Mieux, au moyen de leurs plumes, les femmes savent remettre en question les stéréotypes et autres formes d’impositions de l’ordre établi. Qu’elles soient camerounaises ou étrangères, les auteures ont toujours apporté leur contribution au polissage de la compétence critique, lexicale, voire créatrice des jeunes apprenants camerounais. Qu’il s’agisse de Georges Sand et son roman Le Secrétaire intime, Delphine Zanga Tsogo et ses Vies de femmes, Evelyne Mpoudi Ngollé avec Sous la cendre le feu, les femmes ont su parler à notre jeunesse avec leur sensibilité à elles propres. Malheureusement, au fil des années il se ressent une incompréhensible tendance féminicide dans les manuels scolaires de littérature. Dans les salles de classes, les écrivaines semblent alors condamnées au silence !
Des statistiques qui parlent
La présentation de la dernière liste des manuels prescrits par l’Etat sonne incontestablement le glas de plusieurs pratiques reconnues comme malsaines à la réalisation des objectifs fixés pour le manuel scolaire. Seulement, si nous nous intéressons aux contenus, voire aux « visages » de notre littérature scolaire, nous constatons amèrement que nous tendons progressivement à une épuration pure et simple de la voix féminine dans notre programme éducatif. En 2016 déjà, dans un article consacré à ce sujet, Blaise Tsouala posait un diagnostic effarant : celui de la « conspiration du silence » à l’égard de la parole des femmes. Sur la base d’une étude statistique de la distribution paritaire des auteurs sélectionnés au programme scolaire de l’enseignement général et technique francophone de 1997/1998 à 2016/2017, il démontrait clairement cet état des choses. En effet, sur les 48 auteurs décomptés au total, seules 7 étaient des femmes, soit un pourcentage de 14,58%, contre 85,41% pour les hommes. Bien loin de toute idée de fifty-fifty revendiquée jusqu’ici.
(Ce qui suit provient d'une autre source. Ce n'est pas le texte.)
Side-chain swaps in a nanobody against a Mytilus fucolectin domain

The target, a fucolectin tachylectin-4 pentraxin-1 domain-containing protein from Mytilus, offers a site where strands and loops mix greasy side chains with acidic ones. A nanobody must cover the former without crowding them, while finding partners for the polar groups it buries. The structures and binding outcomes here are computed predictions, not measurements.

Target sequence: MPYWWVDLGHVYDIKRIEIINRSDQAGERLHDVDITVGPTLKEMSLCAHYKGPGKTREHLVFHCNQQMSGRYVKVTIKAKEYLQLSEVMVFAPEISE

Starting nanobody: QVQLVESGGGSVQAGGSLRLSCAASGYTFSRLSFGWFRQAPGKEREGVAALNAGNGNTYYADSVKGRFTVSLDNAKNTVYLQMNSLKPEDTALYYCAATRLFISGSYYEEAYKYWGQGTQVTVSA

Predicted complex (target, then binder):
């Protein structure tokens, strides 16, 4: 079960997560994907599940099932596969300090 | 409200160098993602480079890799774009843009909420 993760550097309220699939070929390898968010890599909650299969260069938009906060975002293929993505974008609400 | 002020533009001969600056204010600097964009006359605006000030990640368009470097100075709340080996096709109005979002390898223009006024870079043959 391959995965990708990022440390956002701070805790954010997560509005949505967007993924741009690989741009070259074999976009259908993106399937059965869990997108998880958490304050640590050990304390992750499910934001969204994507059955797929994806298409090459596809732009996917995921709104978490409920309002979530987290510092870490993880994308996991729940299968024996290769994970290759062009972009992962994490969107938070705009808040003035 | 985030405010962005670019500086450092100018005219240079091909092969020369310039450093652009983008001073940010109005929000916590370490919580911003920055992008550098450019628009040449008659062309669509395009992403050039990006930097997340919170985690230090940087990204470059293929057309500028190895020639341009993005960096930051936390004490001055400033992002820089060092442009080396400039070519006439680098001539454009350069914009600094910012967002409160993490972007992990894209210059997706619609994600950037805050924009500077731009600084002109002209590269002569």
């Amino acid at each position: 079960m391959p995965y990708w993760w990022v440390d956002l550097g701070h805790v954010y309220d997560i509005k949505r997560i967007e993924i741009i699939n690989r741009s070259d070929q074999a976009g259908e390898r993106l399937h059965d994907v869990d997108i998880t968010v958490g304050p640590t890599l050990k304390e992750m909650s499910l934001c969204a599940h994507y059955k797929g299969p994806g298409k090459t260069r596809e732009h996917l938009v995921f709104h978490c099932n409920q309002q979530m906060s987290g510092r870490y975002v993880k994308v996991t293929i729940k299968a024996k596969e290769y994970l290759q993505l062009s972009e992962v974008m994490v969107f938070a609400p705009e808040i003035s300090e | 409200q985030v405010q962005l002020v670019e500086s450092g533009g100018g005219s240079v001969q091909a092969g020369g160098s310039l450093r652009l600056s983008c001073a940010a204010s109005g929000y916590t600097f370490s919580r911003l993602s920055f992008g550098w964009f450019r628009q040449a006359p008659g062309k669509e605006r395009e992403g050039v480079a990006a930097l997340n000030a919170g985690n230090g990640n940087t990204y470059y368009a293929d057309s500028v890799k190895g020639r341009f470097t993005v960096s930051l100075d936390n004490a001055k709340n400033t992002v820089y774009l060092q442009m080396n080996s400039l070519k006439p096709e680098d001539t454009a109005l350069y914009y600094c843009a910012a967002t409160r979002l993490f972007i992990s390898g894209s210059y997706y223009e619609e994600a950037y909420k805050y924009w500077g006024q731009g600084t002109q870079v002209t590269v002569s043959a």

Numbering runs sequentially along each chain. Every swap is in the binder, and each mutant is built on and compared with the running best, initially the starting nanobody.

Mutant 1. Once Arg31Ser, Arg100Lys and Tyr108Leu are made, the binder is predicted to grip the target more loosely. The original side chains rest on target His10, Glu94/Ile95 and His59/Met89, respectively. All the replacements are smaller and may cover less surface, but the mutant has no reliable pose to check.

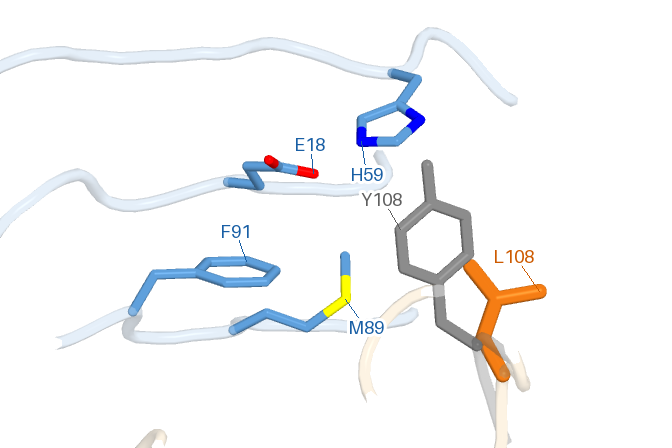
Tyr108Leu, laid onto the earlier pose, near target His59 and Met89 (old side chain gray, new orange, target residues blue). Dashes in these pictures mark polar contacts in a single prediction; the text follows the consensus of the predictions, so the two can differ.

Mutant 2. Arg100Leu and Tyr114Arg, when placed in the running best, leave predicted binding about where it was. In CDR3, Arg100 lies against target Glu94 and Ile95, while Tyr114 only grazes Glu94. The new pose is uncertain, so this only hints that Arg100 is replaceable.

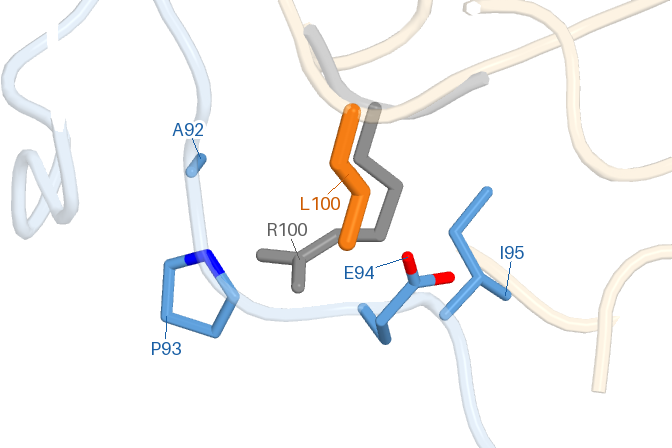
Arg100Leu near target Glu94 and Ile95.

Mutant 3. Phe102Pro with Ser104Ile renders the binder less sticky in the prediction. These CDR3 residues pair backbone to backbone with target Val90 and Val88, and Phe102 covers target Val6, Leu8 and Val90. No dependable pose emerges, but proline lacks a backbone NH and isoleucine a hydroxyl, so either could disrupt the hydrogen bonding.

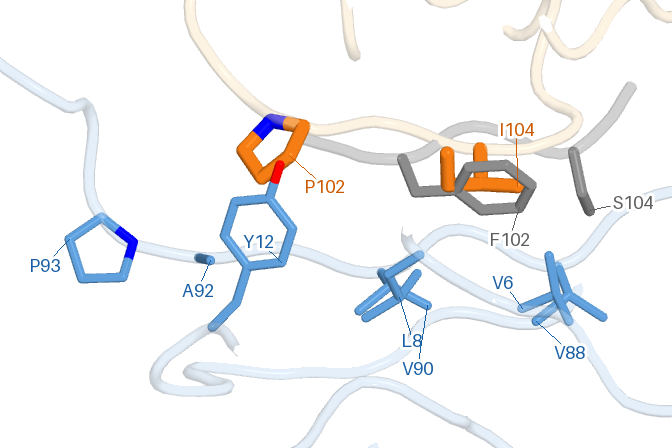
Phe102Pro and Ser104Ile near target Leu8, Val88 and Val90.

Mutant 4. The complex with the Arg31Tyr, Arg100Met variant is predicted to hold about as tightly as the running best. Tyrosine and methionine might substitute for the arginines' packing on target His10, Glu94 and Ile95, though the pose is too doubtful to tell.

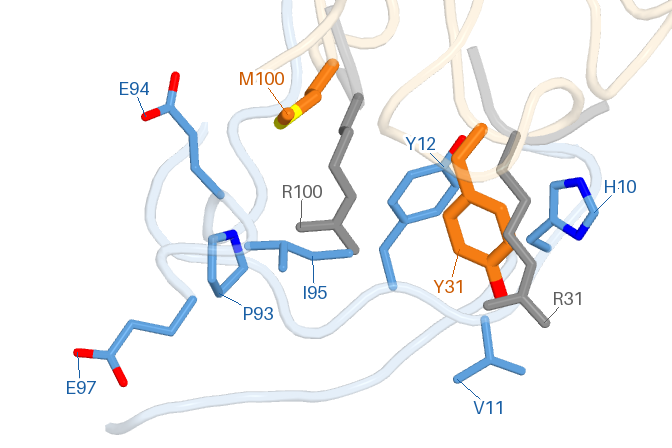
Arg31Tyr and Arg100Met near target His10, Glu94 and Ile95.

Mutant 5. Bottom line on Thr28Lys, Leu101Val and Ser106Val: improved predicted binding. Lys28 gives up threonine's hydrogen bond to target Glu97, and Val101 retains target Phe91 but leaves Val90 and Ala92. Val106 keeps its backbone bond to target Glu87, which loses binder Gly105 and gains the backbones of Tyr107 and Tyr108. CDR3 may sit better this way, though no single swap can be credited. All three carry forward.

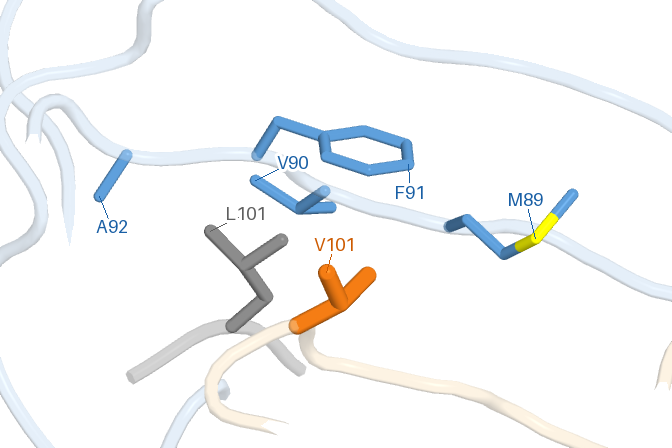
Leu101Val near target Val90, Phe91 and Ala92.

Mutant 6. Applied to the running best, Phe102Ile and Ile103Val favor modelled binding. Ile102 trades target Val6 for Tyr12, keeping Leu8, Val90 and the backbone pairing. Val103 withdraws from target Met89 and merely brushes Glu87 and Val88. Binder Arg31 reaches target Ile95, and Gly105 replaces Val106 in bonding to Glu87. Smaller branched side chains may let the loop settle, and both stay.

Depuis l’année scolaire 2016/2017, la situation a plutôt évolué négativement avec l’évincement de L’Intérieur de la nuit de Léonora Miano…Le tableau est bien moins reluisant qu’il y a deux ans, pire, il s’est assombri avec une chute drastique du pourcentage d’auteures dans la liste de nos manuels. Cela nous suscite quand même quelques interrogations. Est-ce à dire que les femmes n’écrivent plus ? Ou alors qu’elles ne savent plus le faire ? Comment envisager dès lors la suscitation de vocations d’écrivaines auprès des élèves de notre système secondaire avec cet état de choses ?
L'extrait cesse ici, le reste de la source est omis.